O primeiro grão se prepara para tocar o fundo do vidro. O velho sonho segura levemente sua singela pena de pégasus, seu manto suspirou com pesar, seus cabelos brancos se misturou ao que pode-se chamar de ar no ambiente e a espiral no lado esquerdo de seu rosto ganhou vida pois a noite havia começado. O então primeiro sonho da noite enfim se preparava para ser sonhado. Ouça! A primeira queda livre. Ou seria um pensamento? Um desejo? Caindo até o abismo da consciência, rumo aos devaneios de seu ser, para os braços do homem pálido, para dentro de seu manto branco sonhar. Silêncio! Deixe-o contar...

É 1781. Em uma noite fria e cheia de amargura, um melancólico e desiludido pintor adormece em sua cama, com seu rosto a sumir no velho travesseiro, como se tragado por areia movediça ou um pântano lamacento. Ele chega até mim, não em pessoa, mas em consciência. Ele pede novamente, não por vontade própria, mas em seus desejos mais reprimidos. Ele pede por um sonho de sua vontade. Ele pede pelo controle e suplica que seja para sempre. Mas sonhos não duram para sempre.

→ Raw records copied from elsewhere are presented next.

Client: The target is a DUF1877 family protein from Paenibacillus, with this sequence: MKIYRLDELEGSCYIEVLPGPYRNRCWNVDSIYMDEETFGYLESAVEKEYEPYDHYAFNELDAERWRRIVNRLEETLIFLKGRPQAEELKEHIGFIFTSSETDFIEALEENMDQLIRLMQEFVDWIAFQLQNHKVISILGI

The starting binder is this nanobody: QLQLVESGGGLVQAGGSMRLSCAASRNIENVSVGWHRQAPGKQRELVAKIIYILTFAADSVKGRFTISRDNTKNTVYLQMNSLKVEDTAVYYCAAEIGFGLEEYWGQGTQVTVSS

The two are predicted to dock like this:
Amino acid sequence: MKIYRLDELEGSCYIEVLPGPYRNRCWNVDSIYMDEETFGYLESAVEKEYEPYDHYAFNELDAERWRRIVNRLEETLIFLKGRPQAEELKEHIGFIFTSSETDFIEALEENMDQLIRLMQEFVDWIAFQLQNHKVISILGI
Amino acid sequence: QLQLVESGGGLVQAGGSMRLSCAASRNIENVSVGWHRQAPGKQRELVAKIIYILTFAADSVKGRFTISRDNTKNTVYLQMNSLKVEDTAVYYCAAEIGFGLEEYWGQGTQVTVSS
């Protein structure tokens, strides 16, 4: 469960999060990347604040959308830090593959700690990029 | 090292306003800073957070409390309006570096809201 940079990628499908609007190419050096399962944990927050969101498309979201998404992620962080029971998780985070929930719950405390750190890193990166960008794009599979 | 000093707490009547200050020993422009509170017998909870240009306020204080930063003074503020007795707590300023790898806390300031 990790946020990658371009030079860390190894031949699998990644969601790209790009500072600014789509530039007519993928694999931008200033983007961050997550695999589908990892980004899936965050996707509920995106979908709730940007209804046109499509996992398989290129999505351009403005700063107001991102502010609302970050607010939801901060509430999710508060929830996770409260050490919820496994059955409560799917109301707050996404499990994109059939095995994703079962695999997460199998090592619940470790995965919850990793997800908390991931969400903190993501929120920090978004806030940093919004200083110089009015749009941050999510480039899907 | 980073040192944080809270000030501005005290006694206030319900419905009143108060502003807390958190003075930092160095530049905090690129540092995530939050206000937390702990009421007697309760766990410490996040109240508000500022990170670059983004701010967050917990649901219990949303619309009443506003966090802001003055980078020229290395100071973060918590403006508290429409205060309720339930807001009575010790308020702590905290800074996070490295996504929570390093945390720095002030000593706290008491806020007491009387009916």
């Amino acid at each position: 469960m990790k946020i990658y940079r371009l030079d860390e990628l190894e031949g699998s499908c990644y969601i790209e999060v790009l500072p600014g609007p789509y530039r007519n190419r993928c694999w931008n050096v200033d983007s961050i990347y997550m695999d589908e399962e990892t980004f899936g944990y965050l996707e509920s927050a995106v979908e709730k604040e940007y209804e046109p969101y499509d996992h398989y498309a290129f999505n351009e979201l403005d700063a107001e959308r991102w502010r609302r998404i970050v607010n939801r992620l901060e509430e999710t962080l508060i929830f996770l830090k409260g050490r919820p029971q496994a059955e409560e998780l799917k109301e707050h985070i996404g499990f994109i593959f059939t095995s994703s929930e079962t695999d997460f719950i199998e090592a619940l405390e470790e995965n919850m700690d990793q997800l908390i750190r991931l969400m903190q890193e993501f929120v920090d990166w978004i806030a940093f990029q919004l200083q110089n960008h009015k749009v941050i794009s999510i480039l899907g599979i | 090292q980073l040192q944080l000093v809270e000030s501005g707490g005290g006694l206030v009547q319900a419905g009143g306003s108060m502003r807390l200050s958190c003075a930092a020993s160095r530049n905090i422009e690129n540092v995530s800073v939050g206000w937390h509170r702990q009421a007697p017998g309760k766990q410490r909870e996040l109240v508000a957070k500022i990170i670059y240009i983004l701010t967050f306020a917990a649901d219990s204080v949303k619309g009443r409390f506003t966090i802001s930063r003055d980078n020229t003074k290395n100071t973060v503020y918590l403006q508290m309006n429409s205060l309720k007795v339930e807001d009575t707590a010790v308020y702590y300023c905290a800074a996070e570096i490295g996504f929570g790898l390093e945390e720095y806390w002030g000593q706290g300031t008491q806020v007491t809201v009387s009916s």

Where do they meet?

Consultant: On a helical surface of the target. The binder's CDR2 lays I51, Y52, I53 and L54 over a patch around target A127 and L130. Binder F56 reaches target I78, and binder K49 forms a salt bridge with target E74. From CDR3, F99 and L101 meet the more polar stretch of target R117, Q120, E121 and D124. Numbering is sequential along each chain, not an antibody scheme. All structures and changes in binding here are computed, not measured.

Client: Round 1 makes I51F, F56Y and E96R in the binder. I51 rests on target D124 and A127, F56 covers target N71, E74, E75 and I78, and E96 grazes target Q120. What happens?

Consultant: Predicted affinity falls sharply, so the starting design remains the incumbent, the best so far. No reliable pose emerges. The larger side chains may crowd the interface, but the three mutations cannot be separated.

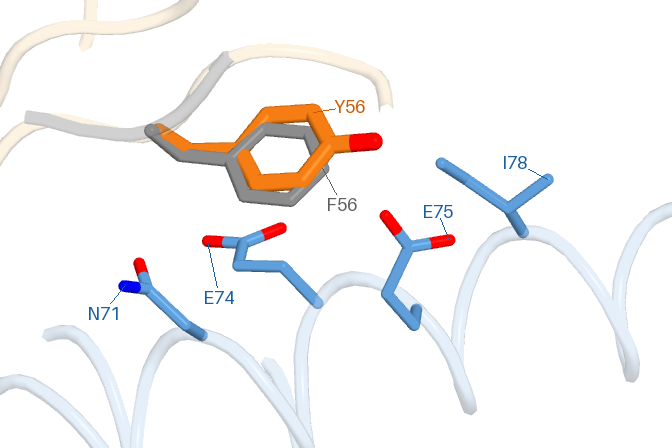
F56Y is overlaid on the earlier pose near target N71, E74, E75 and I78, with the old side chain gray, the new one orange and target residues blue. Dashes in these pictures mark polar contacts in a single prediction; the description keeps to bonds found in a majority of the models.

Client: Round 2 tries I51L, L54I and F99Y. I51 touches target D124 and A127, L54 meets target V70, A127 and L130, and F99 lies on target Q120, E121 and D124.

Seu coração partido não há de se reconstruir e nem é de seu querer que a tão graciosa cura lhe tire dos dias em que o pincel em sua mão parece pesar tanto quanto sua consciência e seu coração. Dias de lembranças tortuosas, mas que lhe traz a paleta de cores necessária para sua arte.

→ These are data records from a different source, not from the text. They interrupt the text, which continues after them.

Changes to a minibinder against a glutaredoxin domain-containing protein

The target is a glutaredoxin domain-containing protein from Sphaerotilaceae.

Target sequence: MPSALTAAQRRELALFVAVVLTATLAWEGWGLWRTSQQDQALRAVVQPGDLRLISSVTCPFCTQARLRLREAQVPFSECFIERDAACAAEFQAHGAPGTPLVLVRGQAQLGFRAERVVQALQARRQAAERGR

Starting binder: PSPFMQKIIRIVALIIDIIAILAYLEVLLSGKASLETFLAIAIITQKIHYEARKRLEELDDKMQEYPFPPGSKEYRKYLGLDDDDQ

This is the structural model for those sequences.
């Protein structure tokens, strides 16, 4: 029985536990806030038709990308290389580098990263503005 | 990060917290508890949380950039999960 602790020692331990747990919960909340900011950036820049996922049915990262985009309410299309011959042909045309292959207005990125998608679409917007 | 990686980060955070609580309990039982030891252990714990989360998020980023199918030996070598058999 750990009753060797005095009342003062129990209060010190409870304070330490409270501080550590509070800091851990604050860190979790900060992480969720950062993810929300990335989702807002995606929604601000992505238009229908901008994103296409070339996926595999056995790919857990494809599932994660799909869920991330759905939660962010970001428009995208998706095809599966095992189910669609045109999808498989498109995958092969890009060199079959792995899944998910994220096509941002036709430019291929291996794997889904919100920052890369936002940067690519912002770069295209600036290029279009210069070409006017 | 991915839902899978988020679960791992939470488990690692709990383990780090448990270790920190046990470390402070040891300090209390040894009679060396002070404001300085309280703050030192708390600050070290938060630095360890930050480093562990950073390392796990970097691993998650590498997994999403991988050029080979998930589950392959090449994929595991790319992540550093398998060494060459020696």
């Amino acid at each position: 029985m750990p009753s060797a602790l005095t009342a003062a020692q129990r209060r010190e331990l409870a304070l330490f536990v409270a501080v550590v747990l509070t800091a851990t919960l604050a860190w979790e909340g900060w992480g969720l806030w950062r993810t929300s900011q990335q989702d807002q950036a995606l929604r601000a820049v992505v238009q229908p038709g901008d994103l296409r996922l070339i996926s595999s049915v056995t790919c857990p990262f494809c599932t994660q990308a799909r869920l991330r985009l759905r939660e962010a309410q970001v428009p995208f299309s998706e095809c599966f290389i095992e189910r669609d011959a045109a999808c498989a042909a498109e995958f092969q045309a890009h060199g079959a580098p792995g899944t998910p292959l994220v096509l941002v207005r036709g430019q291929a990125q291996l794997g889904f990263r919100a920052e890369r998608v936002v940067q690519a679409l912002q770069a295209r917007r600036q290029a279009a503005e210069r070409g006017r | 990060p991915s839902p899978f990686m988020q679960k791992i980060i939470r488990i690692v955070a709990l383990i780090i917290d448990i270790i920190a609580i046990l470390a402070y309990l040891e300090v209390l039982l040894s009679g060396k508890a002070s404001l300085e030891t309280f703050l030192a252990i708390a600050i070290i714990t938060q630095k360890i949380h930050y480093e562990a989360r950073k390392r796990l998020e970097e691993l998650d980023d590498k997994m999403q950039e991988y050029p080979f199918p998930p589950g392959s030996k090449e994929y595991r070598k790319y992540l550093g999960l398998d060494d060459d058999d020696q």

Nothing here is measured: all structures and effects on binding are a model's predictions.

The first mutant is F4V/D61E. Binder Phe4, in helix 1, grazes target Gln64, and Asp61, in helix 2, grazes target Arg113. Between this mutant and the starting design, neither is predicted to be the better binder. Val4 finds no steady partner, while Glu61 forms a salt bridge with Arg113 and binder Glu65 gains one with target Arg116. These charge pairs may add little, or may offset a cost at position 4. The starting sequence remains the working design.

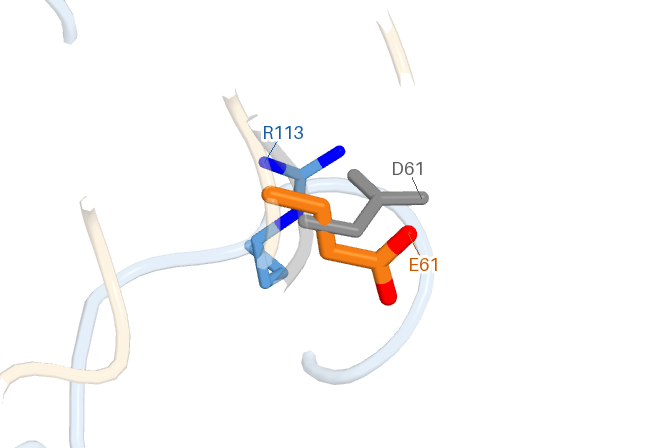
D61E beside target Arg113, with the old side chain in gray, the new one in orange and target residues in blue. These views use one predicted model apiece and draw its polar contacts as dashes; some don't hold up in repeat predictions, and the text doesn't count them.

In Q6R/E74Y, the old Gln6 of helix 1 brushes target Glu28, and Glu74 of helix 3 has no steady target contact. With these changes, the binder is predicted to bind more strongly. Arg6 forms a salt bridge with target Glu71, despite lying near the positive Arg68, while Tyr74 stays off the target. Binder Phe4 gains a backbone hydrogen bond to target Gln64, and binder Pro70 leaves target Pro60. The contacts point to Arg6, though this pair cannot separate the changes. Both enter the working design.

Ele pede, como pediu dezenas de vezes todas as noites que se foram. Outrora uma bela noite de luar.
Uma romântica noite.
Uma bela manhã ao ar livre deitados na grama.
Um fim de tarde no lago.
Não mais.
Ele está lá, parado, contemplando o abismo. Seu coração estava mais destroçado do que da última vez, como se pudesse ser ainda mais pisoteado. Como podem sofrer tanto? Suas vidas são tão curtas, tão pouco tempo para tanto lamento. Mas ele sabe disso, por isso pinta. A dama a qual ele um dia entregou seu coração e não mais era de seu querer estar em seus braços havia enfim lhe esquecido. Em seu lugar, um outro havia prendido seu cavalo. A conquistado como outrora ele o fez.
E então ele PISA.
Ele pisa em seu próprio coração com sangue sendo espalhado para todas as partes pintando esta grande escuridão, com lágrimas a desvanecer esta forma corpórea que existe unicamente em sua mente. Pouco a pouco enquanto as lágrimas caiam de seu rosto, eis um grito de lamento, sem som, sem cor. Sangue e lágrimas, pintando todo o salão escuro, dissipando o jovem pintor, até que então a lágrima dá forma ao sonho.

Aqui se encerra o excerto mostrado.